**The problem**
The response should be the records below, repeated exactly, with each picture left out.

------ Task data ------

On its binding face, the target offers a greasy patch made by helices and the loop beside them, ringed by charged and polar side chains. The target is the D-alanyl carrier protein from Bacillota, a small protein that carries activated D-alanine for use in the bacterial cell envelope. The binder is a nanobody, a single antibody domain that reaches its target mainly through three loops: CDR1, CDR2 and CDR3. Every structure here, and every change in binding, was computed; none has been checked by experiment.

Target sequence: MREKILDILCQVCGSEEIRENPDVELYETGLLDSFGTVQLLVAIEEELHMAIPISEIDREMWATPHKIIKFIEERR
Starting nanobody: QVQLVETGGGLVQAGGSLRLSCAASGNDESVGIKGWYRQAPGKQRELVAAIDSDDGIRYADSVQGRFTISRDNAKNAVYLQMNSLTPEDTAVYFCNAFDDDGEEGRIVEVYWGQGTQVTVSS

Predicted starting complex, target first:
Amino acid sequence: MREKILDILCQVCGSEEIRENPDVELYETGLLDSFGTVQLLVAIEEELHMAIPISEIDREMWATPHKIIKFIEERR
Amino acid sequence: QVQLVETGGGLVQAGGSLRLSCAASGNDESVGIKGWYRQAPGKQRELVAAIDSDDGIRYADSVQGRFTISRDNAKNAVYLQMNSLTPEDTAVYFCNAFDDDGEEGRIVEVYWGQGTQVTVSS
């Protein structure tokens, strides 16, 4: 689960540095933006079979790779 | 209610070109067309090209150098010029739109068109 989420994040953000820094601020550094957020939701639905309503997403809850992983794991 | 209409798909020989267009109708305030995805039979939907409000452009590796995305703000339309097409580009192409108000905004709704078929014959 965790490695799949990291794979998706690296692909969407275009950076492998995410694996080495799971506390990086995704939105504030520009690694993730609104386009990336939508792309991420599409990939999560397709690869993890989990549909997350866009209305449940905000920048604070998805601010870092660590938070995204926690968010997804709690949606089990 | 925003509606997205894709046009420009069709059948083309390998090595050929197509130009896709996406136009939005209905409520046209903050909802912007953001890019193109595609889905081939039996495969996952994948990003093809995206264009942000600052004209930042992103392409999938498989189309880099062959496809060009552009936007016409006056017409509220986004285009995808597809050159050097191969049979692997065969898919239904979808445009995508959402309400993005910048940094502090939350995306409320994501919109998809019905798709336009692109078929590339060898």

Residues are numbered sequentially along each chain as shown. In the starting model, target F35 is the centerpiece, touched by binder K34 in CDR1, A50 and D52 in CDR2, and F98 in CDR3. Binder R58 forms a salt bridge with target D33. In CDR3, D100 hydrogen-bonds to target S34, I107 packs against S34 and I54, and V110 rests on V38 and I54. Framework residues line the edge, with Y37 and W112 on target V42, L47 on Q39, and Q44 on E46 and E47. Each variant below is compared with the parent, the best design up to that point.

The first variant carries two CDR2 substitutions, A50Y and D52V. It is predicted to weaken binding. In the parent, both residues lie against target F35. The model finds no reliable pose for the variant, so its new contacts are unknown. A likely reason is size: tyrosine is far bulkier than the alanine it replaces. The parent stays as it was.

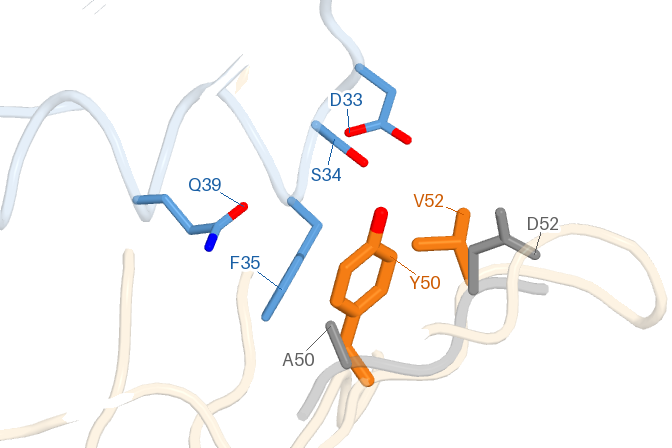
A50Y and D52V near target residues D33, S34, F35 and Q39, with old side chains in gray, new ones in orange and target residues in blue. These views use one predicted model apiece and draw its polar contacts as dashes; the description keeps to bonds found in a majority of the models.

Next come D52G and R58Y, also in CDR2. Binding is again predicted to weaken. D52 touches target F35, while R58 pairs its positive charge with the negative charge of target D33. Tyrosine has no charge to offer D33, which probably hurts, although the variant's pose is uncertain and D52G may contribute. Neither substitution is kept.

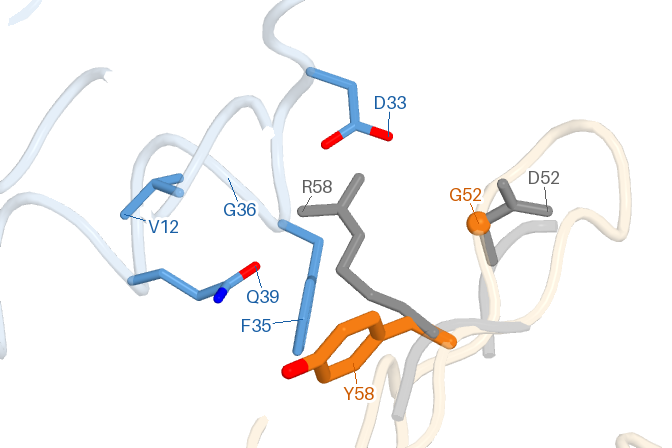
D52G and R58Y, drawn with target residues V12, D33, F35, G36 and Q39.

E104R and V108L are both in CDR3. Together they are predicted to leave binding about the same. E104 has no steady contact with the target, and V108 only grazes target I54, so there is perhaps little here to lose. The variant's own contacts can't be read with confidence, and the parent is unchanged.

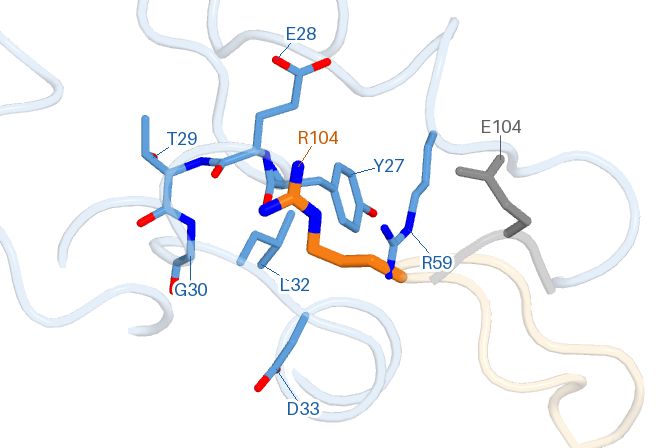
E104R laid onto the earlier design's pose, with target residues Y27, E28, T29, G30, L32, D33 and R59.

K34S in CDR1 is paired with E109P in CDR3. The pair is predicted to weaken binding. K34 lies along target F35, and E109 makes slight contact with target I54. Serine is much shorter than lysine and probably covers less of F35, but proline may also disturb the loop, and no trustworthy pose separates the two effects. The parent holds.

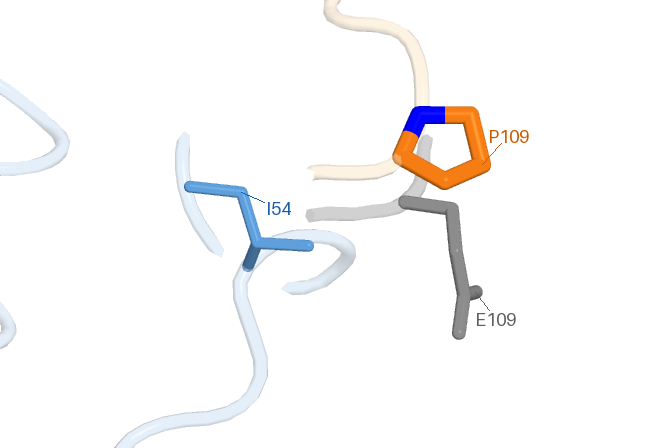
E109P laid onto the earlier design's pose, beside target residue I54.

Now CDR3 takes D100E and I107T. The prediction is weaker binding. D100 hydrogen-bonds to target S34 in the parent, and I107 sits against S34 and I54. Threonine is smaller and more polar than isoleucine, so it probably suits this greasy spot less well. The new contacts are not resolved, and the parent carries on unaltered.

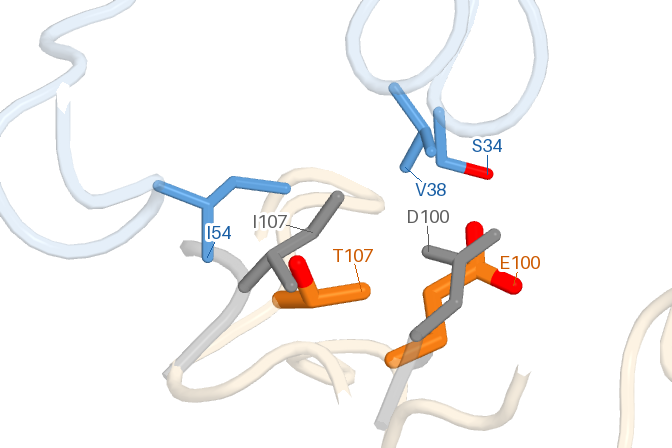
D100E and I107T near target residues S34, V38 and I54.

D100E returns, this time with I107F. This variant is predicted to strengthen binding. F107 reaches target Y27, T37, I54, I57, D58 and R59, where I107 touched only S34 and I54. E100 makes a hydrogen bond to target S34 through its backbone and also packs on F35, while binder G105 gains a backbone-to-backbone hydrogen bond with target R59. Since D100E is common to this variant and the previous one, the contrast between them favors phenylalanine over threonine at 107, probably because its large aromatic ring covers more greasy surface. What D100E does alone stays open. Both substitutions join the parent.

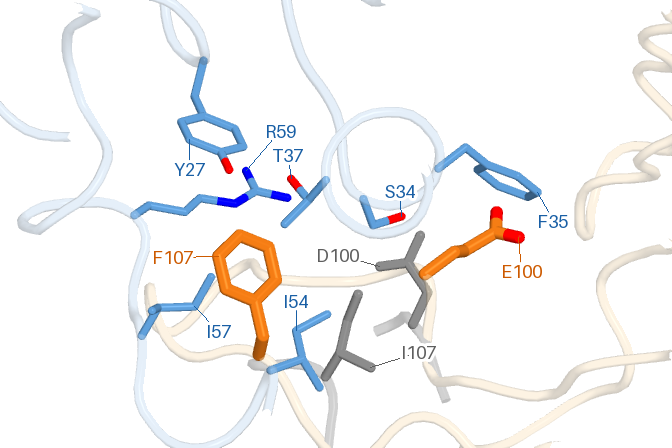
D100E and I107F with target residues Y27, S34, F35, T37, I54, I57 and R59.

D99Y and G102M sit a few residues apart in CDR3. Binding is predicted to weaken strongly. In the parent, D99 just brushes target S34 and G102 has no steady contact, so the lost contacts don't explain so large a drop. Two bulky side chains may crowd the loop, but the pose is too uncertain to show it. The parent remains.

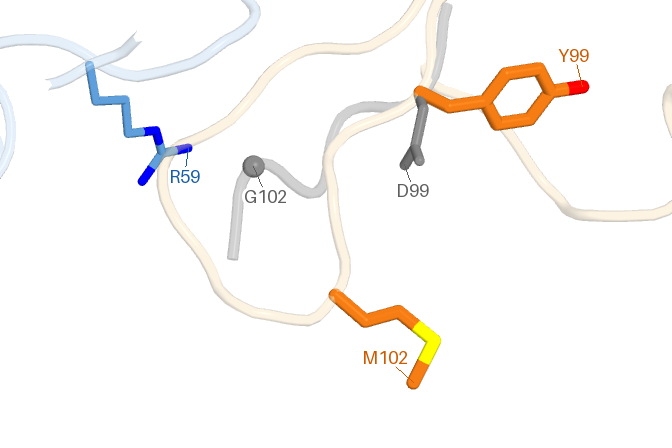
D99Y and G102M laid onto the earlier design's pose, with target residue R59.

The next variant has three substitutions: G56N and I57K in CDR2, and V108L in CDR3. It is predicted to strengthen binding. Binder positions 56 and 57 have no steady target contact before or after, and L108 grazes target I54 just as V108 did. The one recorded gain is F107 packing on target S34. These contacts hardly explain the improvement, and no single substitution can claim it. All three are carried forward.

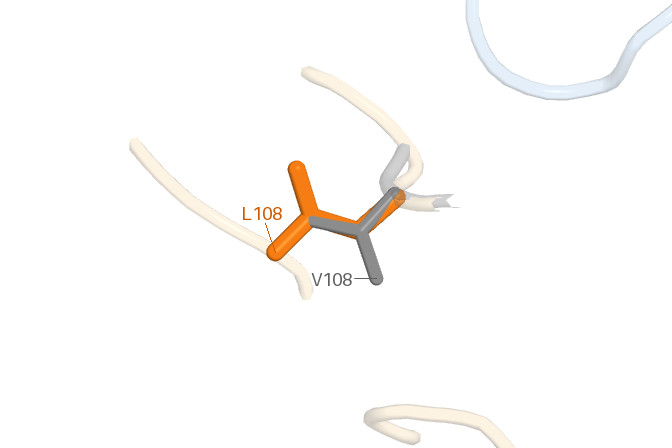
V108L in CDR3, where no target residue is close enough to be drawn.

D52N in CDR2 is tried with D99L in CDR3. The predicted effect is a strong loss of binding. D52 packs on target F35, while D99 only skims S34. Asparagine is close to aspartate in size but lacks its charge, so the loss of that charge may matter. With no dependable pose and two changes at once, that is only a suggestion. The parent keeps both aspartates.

------

**Expected answer**
On its binding face, the target offers a greasy patch made by helices and the loop beside them, ringed by charged and polar side chains. The target is the D-alanyl carrier protein from Bacillota, a small protein that carries activated D-alanine for use in the bacterial cell envelope. The binder is a nanobody, a single antibody domain that reaches its target mainly through three loops: CDR1, CDR2 and CDR3. Every structure here, and every change in binding, was computed; none has been checked by experiment.

Target sequence: MREKILDILCQVCGSEEIRENPDVELYETGLLDSFGTVQLLVAIEEELHMAIPISEIDREMWATPHKIIKFIEERR
Starting nanobody: QVQLVETGGGLVQAGGSLRLSCAASGNDESVGIKGWYRQAPGKQRELVAAIDSDDGIRYADSVQGRFTISRDNAKNAVYLQMNSLTPEDTAVYFCNAFDDDGEEGRIVEVYWGQGTQVTVSS

Predicted starting complex, target first:
Amino acid sequence: MREKILDILCQVCGSEEIRENPDVELYETGLLDSFGTVQLLVAIEEELHMAIPISEIDREMWATPHKIIKFIEERR
Amino acid sequence: QVQLVETGGGLVQAGGSLRLSCAASGNDESVGIKGWYRQAPGKQRELVAAIDSDDGIRYADSVQGRFTISRDNAKNAVYLQMNSLTPEDTAVYFCNAFDDDGEEGRIVEVYWGQGTQVTVSS
């Protein structure tokens, strides 16, 4: 689960540095933006079979790779 | 209610070109067309090209150098010029739109068109 989420994040953000820094601020550094957020939701639905309503997403809850992983794991 | 209409798909020989267009109708305030995805039979939907409000452009590796995305703000339309097409580009192409108000905004709704078929014959 965790490695799949990291794979998706690296692909969407275009950076492998995410694996080495799971506390990086995704939105504030520009690694993730609104386009990336939508792309991420599409990939999560397709690869993890989990549909997350866009209305449940905000920048604070998805601010870092660590938070995204926690968010997804709690949606089990 | 925003509606997205894709046009420009069709059948083309390998090595050929197509130009896709996406136009939005209905409520046209903050909802912007953001890019193109595609889905081939039996495969996952994948990003093809995206264009942000600052004209930042992103392409999938498989189309880099062959496809060009552009936007016409006056017409509220986004285009995808597809050159050097191969049979692997065969898919239904979808445009995508959402309400993005910048940094502090939350995306409320994501919109998809019905798709336009692109078929590339060898």

Residues are numbered sequentially along each chain as shown. In the starting model, target F35 is the centerpiece, touched by binder K34 in CDR1, A50 and D52 in CDR2, and F98 in CDR3. Binder R58 forms a salt bridge with target D33. In CDR3, D100 hydrogen-bonds to target S34, I107 packs against S34 and I54, and V110 rests on V38 and I54. Framework residues line the edge, with Y37 and W112 on target V42, L47 on Q39, and Q44 on E46 and E47. Each variant below is compared with the parent, the best design up to that point.

The first variant carries two CDR2 substitutions, A50Y and D52V. It is predicted to weaken binding. In the parent, both residues lie against target F35. The model finds no reliable pose for the variant, so its new contacts are unknown. A likely reason is size: tyrosine is far bulkier than the alanine it replaces. The parent stays as it was.

A50Y and D52V near target residues D33, S34, F35 and Q39, with old side chains in gray, new ones in orange and target residues in blue. These views use one predicted model apiece and draw its polar contacts as dashes; the description keeps to bonds found in a majority of the models.

Next come D52G and R58Y, also in CDR2. Binding is again predicted to weaken. D52 touches target F35, while R58 pairs its positive charge with the negative charge of target D33. Tyrosine has no charge to offer D33, which probably hurts, although the variant's pose is uncertain and D52G may contribute. Neither substitution is kept.

D52G and R58Y, drawn with target residues V12, D33, F35, G36 and Q39.

E104R and V108L are both in CDR3. Together they are predicted to leave binding about the same. E104 has no steady contact with the target, and V108 only grazes target I54, so there is perhaps little here to lose. The variant's own contacts can't be read with confidence, and the parent is unchanged.

E104R laid onto the earlier design's pose, with target residues Y27, E28, T29, G30, L32, D33 and R59.

K34S in CDR1 is paired with E109P in CDR3. The pair is predicted to weaken binding. K34 lies along target F35, and E109 makes slight contact with target I54. Serine is much shorter than lysine and probably covers less of F35, but proline may also disturb the loop, and no trustworthy pose separates the two effects. The parent holds.

E109P laid onto the earlier design's pose, beside target residue I54.

Now CDR3 takes D100E and I107T. The prediction is weaker binding. D100 hydrogen-bonds to target S34 in the parent, and I107 sits against S34 and I54. Threonine is smaller and more polar than isoleucine, so it probably suits this greasy spot less well. The new contacts are not resolved, and the parent carries on unaltered.

D100E and I107T near target residues S34, V38 and I54.

D100E returns, this time with I107F. This variant is predicted to strengthen binding. F107 reaches target Y27, T37, I54, I57, D58 and R59, where I107 touched only S34 and I54. E100 makes a hydrogen bond to target S34 through its backbone and also packs on F35, while binder G105 gains a backbone-to-backbone hydrogen bond with target R59. Since D100E is common to this variant and the previous one, the contrast between them favors phenylalanine over threonine at 107, probably because its large aromatic ring covers more greasy surface. What D100E does alone stays open. Both substitutions join the parent.

D100E and I107F with target residues Y27, S34, F35, T37, I54, I57 and R59.

D99Y and G102M sit a few residues apart in CDR3. Binding is predicted to weaken strongly. In the parent, D99 just brushes target S34 and G102 has no steady contact, so the lost contacts don't explain so large a drop. Two bulky side chains may crowd the loop, but the pose is too uncertain to show it. The parent remains.

D99Y and G102M laid onto the earlier design's pose, with target residue R59.

The next variant has three substitutions: G56N and I57K in CDR2, and V108L in CDR3. It is predicted to strengthen binding. Binder positions 56 and 57 have no steady target contact before or after, and L108 grazes target I54 just as V108 did. The one recorded gain is F107 packing on target S34. These contacts hardly explain the improvement, and no single substitution can claim it. All three are carried forward.

V108L in CDR3, where no target residue is close enough to be drawn.

D52N in CDR2 is tried with D99L in CDR3. The predicted effect is a strong loss of binding. D52 packs on target F35, while D99 only skims S34. Asparagine is close to aspartate in size but lacks its charge, so the loss of that charge may matter. With no dependable pose and two changes at once, that is only a suggestion. The parent keeps both aspartates.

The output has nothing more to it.